- Peter Bryan mugshot
- Born: 4 October 1969 (age 56) London, England

Details
- Victims: 3
- Date: Between 1993 and 2004
- Country: United Kingdom
- Date apprehended: Originally 1994

= Peter Bryan =

English serial killer and cannibal

Peter Bryan (born 4 October 1969) is a British serial killer with schizophrenia who committed three murders between 1993 and 2004.

==Early life==
Bryan was born in London on 4 October 1969, the youngest of seven children of immigrant parents from Barbados. He attended Shaftesbury Junior School in Forest Gate, before attending Trinity Secondary School in Canning Town. He left school aged 14 or 15 and obtained employment at a clothes stall, later moving on to teach cooking lessons at his local soup kitchen.

==Attacks==
In 1987, Peter Bryan lived in the Flying Angel, Custom House, East London. Police were called when he attempted to throw another resident from his sixth-floor window. The victim reported that the initial attack by Bryan was unprovoked. Police took no action against Bryan in relation to the attack.

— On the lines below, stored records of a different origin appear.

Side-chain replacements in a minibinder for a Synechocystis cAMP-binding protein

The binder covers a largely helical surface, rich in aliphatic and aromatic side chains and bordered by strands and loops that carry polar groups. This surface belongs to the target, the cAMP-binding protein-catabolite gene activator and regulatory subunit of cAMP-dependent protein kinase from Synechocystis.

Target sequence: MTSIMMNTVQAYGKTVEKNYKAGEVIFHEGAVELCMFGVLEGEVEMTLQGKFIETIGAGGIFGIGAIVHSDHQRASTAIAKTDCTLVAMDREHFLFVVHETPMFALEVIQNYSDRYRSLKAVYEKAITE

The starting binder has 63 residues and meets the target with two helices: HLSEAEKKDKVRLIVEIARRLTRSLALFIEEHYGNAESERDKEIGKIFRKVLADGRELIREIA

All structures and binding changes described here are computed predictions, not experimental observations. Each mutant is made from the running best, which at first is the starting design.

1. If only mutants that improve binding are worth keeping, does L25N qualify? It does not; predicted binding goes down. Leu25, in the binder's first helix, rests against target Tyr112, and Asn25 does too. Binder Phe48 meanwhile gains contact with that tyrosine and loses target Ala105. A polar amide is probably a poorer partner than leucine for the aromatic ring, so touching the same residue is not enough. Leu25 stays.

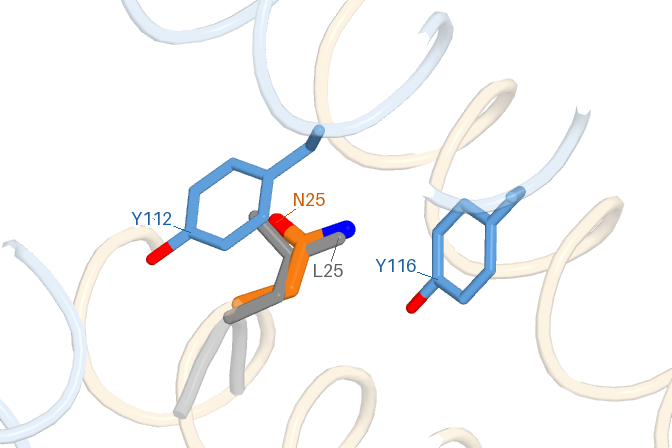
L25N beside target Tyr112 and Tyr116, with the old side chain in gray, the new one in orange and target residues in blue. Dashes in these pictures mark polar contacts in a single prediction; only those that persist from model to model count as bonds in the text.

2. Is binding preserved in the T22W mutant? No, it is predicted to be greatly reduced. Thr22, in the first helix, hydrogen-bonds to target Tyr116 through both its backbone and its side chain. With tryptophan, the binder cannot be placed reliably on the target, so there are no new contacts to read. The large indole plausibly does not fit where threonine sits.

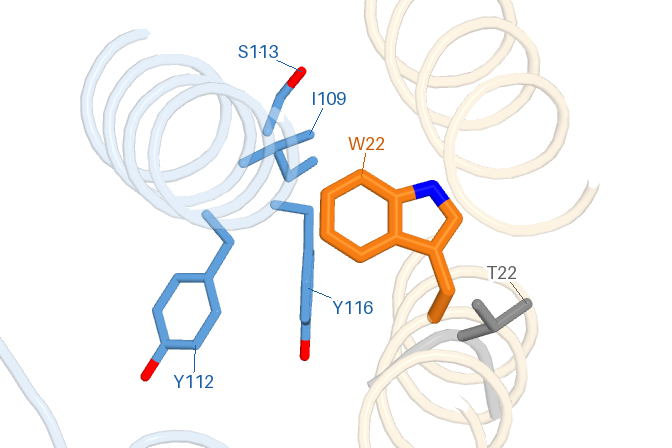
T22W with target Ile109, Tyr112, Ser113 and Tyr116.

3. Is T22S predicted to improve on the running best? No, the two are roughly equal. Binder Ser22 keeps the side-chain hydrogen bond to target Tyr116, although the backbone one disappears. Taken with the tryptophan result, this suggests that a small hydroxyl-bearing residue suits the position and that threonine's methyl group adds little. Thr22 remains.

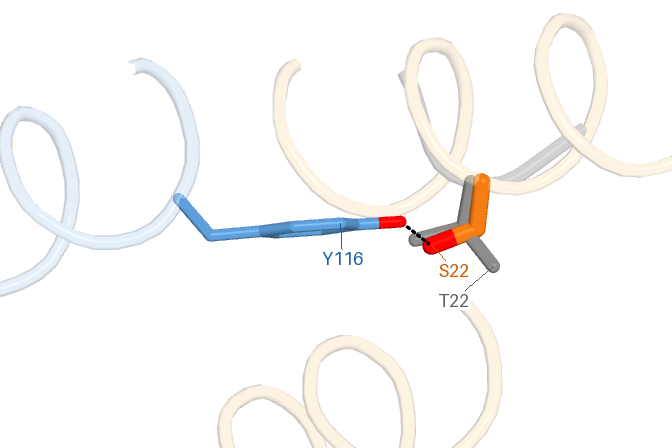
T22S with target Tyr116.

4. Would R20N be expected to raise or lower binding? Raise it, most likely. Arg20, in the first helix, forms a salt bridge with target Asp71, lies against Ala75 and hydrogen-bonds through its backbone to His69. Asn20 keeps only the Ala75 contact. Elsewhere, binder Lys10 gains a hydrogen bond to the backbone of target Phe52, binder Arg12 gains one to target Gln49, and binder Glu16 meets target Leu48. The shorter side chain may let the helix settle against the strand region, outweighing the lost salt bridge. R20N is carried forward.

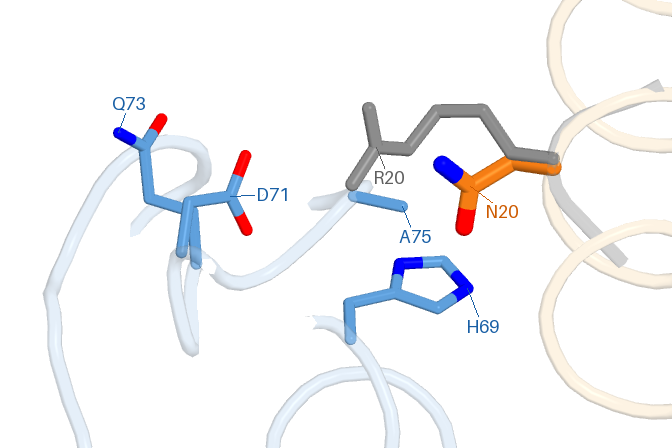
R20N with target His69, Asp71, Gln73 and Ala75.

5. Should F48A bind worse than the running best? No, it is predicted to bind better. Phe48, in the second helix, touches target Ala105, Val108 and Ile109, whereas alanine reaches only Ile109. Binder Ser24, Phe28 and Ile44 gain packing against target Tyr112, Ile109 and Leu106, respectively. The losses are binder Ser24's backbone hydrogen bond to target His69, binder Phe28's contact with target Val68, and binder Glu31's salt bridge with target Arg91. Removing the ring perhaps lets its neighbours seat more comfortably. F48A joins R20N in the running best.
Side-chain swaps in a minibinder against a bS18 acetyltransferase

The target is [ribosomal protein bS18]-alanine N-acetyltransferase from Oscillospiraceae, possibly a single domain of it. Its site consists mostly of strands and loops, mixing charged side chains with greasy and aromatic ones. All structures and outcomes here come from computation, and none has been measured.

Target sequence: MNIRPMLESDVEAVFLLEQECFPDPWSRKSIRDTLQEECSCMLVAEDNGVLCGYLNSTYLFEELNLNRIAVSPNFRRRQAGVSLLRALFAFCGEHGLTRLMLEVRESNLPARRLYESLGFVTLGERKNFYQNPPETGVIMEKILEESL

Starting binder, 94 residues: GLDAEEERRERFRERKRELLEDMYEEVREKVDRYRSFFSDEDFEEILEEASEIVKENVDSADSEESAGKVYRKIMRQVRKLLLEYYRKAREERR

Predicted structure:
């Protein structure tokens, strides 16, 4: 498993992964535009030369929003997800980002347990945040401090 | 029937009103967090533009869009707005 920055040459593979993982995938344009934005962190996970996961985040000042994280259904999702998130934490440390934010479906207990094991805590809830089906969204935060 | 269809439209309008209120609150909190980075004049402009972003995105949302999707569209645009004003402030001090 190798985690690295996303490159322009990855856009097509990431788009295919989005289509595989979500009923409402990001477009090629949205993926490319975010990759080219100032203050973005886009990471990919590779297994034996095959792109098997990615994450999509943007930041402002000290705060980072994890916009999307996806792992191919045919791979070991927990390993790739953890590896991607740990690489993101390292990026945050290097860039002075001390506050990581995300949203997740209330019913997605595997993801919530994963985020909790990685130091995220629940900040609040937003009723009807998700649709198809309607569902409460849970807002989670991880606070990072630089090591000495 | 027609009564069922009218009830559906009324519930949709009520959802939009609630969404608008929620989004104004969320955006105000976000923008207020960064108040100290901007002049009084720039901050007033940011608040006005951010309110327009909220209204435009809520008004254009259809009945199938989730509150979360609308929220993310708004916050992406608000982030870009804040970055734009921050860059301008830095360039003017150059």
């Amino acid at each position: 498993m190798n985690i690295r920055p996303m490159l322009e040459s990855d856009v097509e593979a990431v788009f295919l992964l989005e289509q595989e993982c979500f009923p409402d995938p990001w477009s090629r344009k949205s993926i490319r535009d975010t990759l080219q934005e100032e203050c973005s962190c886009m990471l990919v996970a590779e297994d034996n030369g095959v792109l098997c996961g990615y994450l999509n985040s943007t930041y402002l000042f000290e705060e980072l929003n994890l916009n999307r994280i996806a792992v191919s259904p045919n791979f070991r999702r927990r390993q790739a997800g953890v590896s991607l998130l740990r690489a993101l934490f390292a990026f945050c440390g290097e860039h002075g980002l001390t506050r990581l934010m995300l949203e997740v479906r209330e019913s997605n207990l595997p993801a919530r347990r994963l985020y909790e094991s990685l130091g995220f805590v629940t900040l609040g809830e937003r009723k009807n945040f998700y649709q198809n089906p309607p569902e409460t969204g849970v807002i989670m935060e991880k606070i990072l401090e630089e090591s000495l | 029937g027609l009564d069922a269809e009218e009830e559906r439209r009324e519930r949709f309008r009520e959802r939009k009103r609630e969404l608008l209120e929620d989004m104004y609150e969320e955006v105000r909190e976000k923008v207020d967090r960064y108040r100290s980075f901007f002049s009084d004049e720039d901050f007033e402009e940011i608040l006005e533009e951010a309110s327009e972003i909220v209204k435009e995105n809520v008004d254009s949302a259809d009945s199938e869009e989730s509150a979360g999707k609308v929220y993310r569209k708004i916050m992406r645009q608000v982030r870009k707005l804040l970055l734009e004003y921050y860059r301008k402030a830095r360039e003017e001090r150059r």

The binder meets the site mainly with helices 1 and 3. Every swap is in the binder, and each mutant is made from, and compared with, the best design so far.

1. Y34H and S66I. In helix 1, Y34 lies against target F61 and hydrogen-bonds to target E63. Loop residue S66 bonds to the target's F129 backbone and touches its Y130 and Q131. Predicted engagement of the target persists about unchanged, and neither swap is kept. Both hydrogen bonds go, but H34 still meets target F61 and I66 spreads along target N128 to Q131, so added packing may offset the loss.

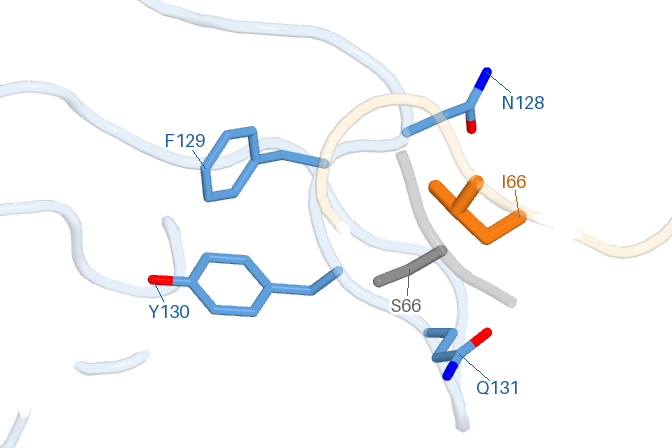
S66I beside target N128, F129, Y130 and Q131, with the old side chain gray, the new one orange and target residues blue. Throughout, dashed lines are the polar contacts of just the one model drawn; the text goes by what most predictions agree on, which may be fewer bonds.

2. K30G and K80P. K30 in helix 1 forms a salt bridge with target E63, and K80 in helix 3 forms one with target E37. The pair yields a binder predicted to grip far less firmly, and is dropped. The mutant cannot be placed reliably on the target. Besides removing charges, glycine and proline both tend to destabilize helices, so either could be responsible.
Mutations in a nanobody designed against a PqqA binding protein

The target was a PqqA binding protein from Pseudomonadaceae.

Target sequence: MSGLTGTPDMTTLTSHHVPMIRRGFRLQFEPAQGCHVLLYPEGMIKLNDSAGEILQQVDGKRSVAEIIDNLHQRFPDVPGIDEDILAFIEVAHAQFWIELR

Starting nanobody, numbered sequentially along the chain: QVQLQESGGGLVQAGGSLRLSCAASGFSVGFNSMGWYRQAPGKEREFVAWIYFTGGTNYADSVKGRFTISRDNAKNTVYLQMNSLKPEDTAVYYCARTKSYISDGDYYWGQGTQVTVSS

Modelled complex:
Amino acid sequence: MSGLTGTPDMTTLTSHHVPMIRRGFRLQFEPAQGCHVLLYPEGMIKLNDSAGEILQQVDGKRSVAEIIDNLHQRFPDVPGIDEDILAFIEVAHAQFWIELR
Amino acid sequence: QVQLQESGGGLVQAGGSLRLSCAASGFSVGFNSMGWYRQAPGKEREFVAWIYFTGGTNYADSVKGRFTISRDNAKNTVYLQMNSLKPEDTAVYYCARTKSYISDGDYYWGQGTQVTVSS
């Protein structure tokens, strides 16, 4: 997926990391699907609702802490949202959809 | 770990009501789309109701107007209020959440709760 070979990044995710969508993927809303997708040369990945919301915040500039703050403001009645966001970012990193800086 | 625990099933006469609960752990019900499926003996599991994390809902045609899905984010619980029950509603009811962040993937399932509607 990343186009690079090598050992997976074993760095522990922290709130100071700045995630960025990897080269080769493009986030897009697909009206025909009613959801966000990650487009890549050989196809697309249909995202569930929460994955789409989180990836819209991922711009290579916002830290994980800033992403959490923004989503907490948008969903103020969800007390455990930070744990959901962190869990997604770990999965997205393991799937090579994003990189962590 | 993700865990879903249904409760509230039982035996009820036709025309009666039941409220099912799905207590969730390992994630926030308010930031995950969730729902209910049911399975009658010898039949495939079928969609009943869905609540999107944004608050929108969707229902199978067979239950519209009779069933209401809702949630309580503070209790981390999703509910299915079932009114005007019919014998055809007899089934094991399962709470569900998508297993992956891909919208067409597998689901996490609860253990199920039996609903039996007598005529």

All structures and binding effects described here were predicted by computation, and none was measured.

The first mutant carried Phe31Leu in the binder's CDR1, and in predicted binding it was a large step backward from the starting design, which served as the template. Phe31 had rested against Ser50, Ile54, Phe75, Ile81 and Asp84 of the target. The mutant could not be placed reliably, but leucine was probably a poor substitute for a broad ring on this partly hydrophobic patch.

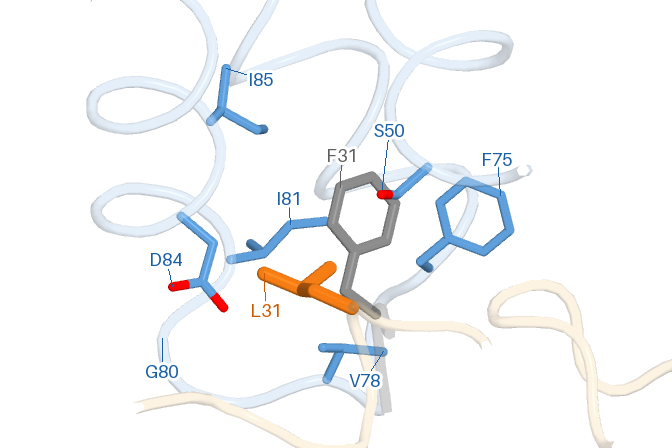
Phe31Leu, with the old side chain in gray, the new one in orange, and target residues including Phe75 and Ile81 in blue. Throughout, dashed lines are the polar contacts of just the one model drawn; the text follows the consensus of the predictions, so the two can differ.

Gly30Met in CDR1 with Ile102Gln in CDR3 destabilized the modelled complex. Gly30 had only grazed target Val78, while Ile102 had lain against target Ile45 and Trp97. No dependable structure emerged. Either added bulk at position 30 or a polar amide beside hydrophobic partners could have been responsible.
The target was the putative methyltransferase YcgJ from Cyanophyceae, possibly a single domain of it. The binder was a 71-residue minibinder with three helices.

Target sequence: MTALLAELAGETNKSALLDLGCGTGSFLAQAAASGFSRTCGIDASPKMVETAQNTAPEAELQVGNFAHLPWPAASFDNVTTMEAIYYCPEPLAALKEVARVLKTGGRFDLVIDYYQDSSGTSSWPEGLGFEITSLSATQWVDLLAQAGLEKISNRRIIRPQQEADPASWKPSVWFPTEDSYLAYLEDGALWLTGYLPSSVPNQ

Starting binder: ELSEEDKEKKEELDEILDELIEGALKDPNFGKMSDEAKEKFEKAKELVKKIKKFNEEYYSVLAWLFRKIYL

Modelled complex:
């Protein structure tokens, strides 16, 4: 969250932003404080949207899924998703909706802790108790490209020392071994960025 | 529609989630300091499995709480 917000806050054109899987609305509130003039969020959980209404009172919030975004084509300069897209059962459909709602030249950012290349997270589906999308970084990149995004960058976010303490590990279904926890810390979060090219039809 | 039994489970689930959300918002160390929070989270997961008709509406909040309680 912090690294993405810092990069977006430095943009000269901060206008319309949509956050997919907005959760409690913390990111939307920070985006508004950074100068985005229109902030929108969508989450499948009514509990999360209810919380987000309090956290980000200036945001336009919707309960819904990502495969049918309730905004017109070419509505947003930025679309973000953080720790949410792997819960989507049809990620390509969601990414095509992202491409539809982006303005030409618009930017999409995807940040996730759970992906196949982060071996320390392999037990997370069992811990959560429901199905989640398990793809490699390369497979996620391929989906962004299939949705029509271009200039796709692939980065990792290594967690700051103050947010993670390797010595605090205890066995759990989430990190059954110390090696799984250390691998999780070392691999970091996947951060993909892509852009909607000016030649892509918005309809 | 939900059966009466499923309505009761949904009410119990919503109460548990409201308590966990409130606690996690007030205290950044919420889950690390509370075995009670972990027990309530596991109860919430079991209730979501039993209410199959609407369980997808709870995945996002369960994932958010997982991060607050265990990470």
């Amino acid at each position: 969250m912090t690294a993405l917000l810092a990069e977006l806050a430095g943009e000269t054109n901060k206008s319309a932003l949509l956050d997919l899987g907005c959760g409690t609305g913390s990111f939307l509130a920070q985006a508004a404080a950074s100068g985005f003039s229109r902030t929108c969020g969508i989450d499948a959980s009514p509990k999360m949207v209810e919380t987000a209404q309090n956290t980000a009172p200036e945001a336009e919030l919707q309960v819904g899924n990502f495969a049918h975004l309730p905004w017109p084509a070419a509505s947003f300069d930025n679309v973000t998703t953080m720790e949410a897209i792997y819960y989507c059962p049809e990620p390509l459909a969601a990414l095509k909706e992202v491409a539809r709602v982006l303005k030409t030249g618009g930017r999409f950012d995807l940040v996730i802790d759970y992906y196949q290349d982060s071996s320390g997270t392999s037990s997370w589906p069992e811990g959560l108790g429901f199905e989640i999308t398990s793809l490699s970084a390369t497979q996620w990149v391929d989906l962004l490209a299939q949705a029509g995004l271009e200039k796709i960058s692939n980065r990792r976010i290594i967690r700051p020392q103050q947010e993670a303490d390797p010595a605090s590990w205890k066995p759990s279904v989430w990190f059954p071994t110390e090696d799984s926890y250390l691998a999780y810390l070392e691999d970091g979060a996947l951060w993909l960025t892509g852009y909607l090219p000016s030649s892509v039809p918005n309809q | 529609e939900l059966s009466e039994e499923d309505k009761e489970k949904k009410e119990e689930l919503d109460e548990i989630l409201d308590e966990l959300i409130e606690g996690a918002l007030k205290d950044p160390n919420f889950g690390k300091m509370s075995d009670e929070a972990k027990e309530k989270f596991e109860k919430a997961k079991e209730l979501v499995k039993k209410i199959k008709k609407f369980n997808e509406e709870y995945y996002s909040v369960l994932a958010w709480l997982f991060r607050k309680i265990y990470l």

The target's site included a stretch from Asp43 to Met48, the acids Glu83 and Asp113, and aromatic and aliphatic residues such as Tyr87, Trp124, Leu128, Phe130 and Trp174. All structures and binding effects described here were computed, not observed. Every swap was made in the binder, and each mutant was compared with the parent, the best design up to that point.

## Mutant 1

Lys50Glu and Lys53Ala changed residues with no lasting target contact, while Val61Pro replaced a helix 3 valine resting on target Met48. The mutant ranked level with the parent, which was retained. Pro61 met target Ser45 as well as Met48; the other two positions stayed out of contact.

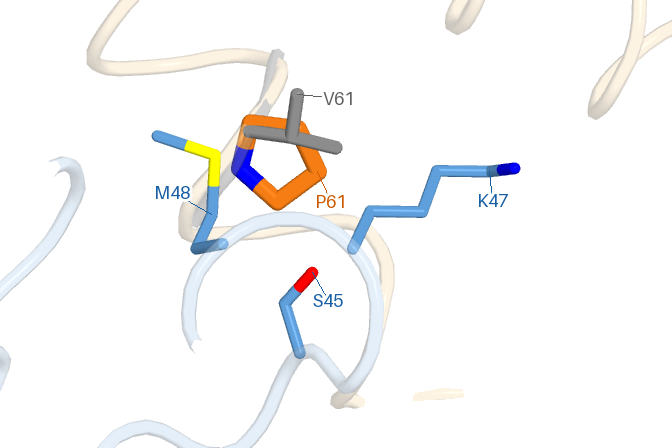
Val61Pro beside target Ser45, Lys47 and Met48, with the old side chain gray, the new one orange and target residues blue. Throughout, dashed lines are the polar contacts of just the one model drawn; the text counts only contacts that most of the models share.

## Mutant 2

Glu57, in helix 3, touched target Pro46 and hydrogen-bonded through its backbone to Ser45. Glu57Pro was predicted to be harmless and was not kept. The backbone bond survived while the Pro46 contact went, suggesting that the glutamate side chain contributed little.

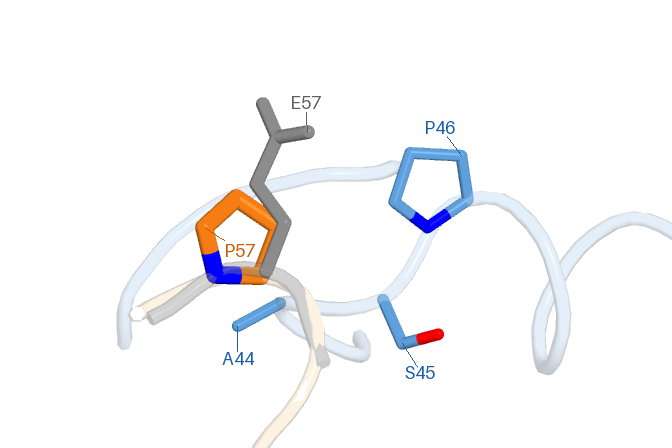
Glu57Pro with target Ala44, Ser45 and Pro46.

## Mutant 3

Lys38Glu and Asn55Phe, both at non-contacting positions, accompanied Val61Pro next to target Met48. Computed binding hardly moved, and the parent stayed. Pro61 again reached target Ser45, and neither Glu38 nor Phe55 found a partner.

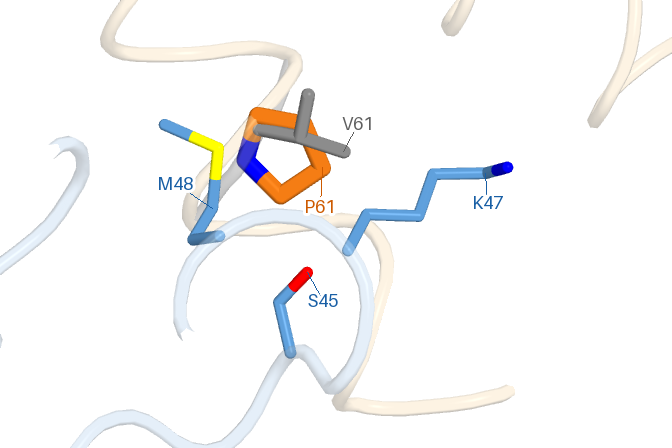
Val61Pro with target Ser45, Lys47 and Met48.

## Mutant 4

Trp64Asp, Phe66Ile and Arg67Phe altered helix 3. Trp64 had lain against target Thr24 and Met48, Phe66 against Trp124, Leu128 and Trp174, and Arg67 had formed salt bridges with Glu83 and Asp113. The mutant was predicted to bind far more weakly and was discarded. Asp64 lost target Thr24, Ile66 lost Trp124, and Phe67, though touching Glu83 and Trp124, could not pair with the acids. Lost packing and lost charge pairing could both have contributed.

In 1994, Bryan was sent to Rampton Secure Hospital after admitting to the murder of 21-year-old shop assistant Nisha Sheth, who was beaten to death with a hammer in 1993. By February 2001, the nursing staff thought he had made considerable progress regarding his "behaviour, attitude, maturity, relationships, anger and insight." Bryan was transferred from Rampton in June 2001 to the John Howard Centre after a six-month trial leave project agreed by the Home Office. He was released into the care of a psychiatrist and social worker.

After applying to a Mental Health Review Tribunal in 2002, Bryan was moved to the Riverside Hostel in north London where he was allowed to come and go as he pleased. In October 2003, psychiatrists noted there had been "a continued improvement in his mental state" and talked of plans for a move to more independent accommodation.

In January 2004, social workers applied for the transfer of Bryan to "low–support accommodation"; instead, Bryan was transferred to an open psychiatric ward at Newham General Hospital for his safety after allegations that he had indecently assaulted a 16-year-old girl. A month later, Bryan killed friend Brian Cherry on 17 February 2004, just hours after being discharged from the mental health unit. Reportedly, the victim had been dismembered and officers found a frying pan on the stove with tissue from the dead man's brain. Bryan was remanded to Broadmoor Hospital after appearing in court over Cherry's death.

On 25 April, Bryan killed fellow patient Richard Loudwell, aged 59, while still in Broadmoor. Bryan said that if he had not been interrupted he would have eaten Loudwell's flesh. In 2011, an inquest ruled that Bryan had not been watched properly and had not been adequately assessed by Broadmoor staff.

===Trial===

On 15 March 2005, Bryan pleaded guilty at the Old Bailey to two manslaughters on the grounds of diminished responsibility. Judge Giles Forrester said: "You killed on these last two occasions because it gave you a thrill and a feeling of power when you ate flesh." Forrester sentenced Bryan to a whole-life tariff.

In 2006, Lord Chief Justice Lord Phillips overturned the whole-life tariff but said it was unlikely that Bryan, who is mentally ill, would ever be released. The sentences were changed to a minimum of 15 years. Bryan was committed to Broadmoor Hospital for treatment.